大家都说谭贵妃胆小,人也无趣的紧,若若庆幸没有听信众口铄金的流言,这明明就是位饱读诗书、慧黠灵敏的才情女子,或许被过度保护,安静了些,可绝对磨灭不掉她的优点。
可不知道为什么,谭贵妃对颜赢恐惧的很,有几次和若若聊的正开心,颜赢稍微有一点小动作,比如把笔放下,或者摊开纸之类的,她就很紧张的把头垂的老低,生怕被注目到似的。
温若若玩味的研究,大呼有趣。
拌嘴
再聊一会,谭贵妃再也禁不住怪异的气氛,托辞离去。
她走的是长公主府的后门,绕了一大圈遮遮掩掩的回到住处,生怕被哪个撞见似的。
若若心情莫名的好,蹦蹦跳跳的走到颜赢身旁,大眼睛眨巴眨巴的望着他。
“玩够了?”他声色不动,气定神闲的在画一张黛眉远山图,用黑白两色渲染出雾气腾腾的景致,如梦似幻。
“刚才干嘛不过去?难倒皇上也会不自在吗?”她可是注意到了颜赢今天出奇的沉静,把自己当成了局外人,不管闲事。
“玩的开心就去准备准备,该用膳了。

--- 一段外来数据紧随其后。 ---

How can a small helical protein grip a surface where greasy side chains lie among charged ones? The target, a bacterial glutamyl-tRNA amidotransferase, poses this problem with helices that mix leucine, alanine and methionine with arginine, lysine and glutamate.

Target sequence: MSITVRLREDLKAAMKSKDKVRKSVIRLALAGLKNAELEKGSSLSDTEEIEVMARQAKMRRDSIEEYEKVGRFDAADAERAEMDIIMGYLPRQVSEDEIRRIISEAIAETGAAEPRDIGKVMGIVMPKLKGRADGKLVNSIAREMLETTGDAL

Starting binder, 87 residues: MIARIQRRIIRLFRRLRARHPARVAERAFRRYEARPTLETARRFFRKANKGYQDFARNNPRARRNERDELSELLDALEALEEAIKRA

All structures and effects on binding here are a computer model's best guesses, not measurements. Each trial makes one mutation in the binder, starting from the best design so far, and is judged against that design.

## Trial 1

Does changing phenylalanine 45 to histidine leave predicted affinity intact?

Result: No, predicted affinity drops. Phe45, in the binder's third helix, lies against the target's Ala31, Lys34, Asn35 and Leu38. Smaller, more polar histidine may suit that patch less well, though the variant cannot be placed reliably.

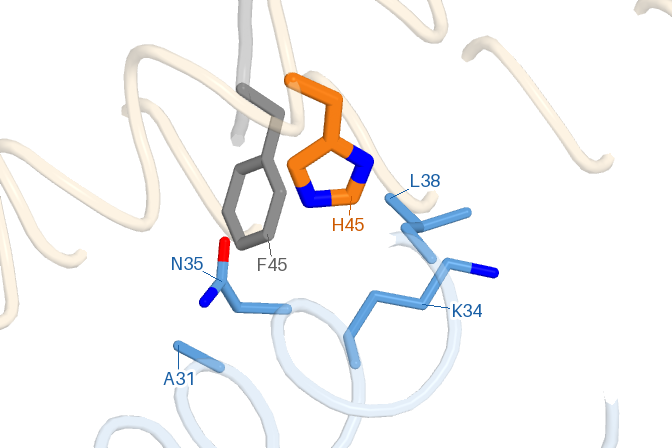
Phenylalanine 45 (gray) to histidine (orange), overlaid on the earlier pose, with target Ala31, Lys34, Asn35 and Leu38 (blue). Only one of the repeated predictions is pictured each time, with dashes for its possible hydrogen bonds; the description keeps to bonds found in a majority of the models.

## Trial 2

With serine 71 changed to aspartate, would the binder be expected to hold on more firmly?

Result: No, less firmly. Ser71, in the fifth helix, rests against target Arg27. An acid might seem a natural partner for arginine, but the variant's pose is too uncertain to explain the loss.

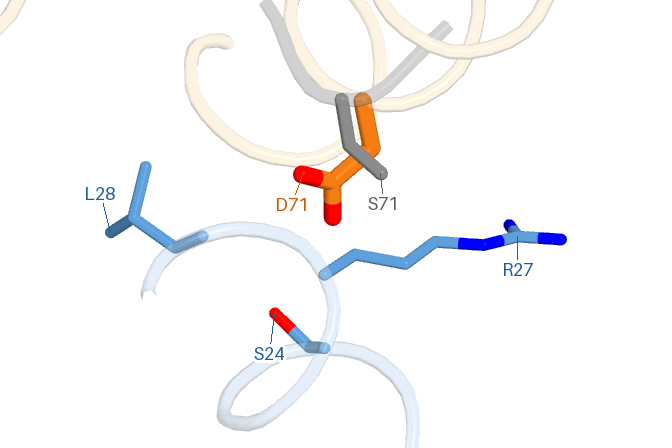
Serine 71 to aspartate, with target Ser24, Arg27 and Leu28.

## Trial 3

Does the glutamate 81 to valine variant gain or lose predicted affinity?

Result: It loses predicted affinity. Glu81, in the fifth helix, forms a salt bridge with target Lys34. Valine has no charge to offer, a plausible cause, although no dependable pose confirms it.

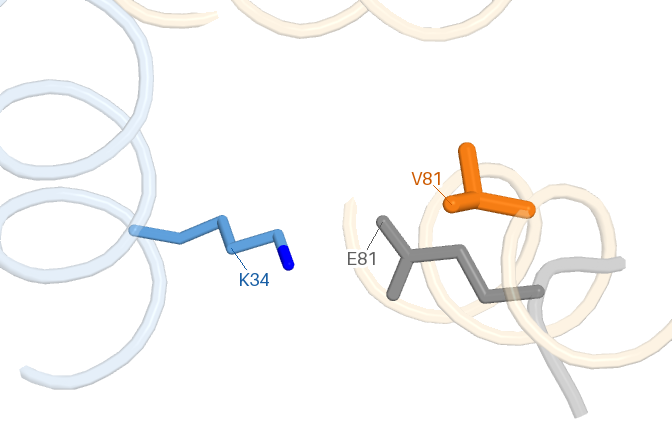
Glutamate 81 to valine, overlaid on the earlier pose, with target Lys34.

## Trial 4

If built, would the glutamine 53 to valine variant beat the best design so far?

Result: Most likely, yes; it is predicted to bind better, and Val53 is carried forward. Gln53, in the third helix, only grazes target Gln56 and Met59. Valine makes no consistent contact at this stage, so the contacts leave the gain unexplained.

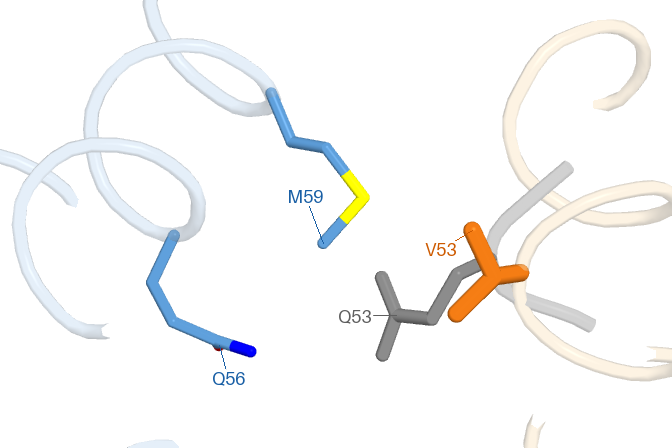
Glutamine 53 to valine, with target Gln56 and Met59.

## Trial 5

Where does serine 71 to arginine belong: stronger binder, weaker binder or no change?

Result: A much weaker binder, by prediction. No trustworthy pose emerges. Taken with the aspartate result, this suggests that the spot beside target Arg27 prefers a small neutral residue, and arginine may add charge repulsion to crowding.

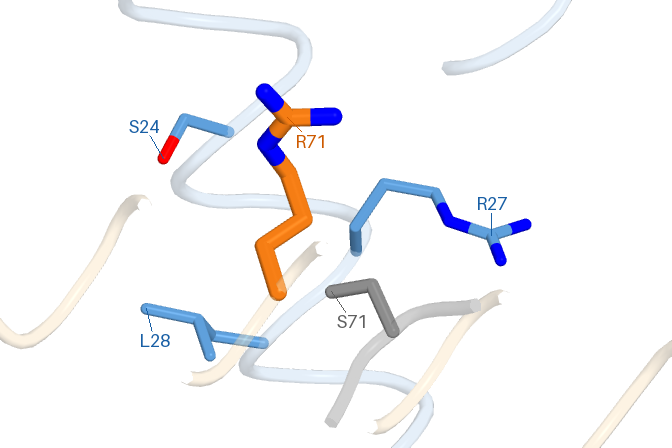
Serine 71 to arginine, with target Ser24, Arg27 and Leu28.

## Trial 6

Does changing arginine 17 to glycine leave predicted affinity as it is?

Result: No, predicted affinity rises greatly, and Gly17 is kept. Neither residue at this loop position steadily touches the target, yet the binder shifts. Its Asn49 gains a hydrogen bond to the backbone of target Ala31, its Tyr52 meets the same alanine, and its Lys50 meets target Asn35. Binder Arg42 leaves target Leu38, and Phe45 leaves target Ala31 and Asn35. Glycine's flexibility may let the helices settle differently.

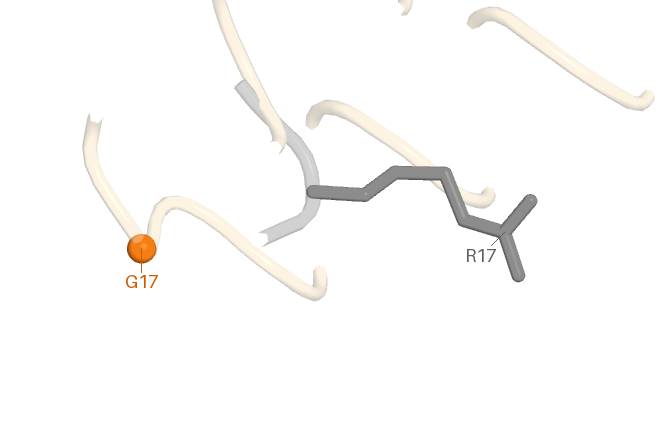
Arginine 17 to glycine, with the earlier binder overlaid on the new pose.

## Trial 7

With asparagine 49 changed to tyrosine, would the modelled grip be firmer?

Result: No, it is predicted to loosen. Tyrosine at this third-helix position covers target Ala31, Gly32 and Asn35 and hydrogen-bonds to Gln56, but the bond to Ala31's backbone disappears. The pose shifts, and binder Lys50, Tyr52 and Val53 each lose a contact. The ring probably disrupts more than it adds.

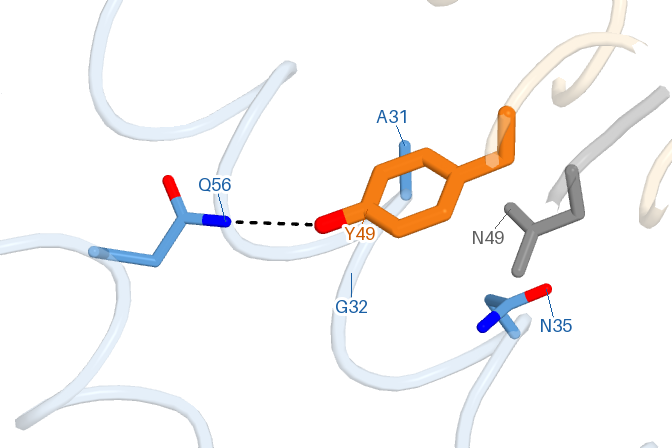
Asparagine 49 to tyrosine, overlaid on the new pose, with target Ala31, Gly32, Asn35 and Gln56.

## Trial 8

”他压根就不接这个话茬,也没觉得有什么不对劲。
温若若到长公主府这么久还是搞不清楚状况,或者说,对他皇帝的身份是天生的不信任,仿佛他就该是一根花心大萝卜,见一个爱一个,是美女就往上扑倒的下半身动物。
温若若哪会那么轻易的放过他,手肘顶了顶,一副哥俩好的熟稔样,挤眉弄眼的问,“这位谭娘娘性子着实讨喜,燕隐哥哥真的不喜欢吗?”
几道醒目的黑线霎时爬上颜赢的脑门,两根手指重力捏了捏她粉团似的软嫩面颊,“晌午想吃什么?叫他们下去准备。”
“你干嘛顾左右而言他,心虚?还是转移话题。”使劲的用脚踢他硬邦邦的腿骨,颜赢没表情,倒是她的脚趾火辣辣的剧痛。她郁闷的退开,坐在梨花椅上轻揉可怜的脚尖。
“若若,你是在无理取闹。”他嘲讽的瞄了一眼,又回转视线到没完成的画卷之上,“做皇帝不容易啊,耐心、耐力缺一不可。”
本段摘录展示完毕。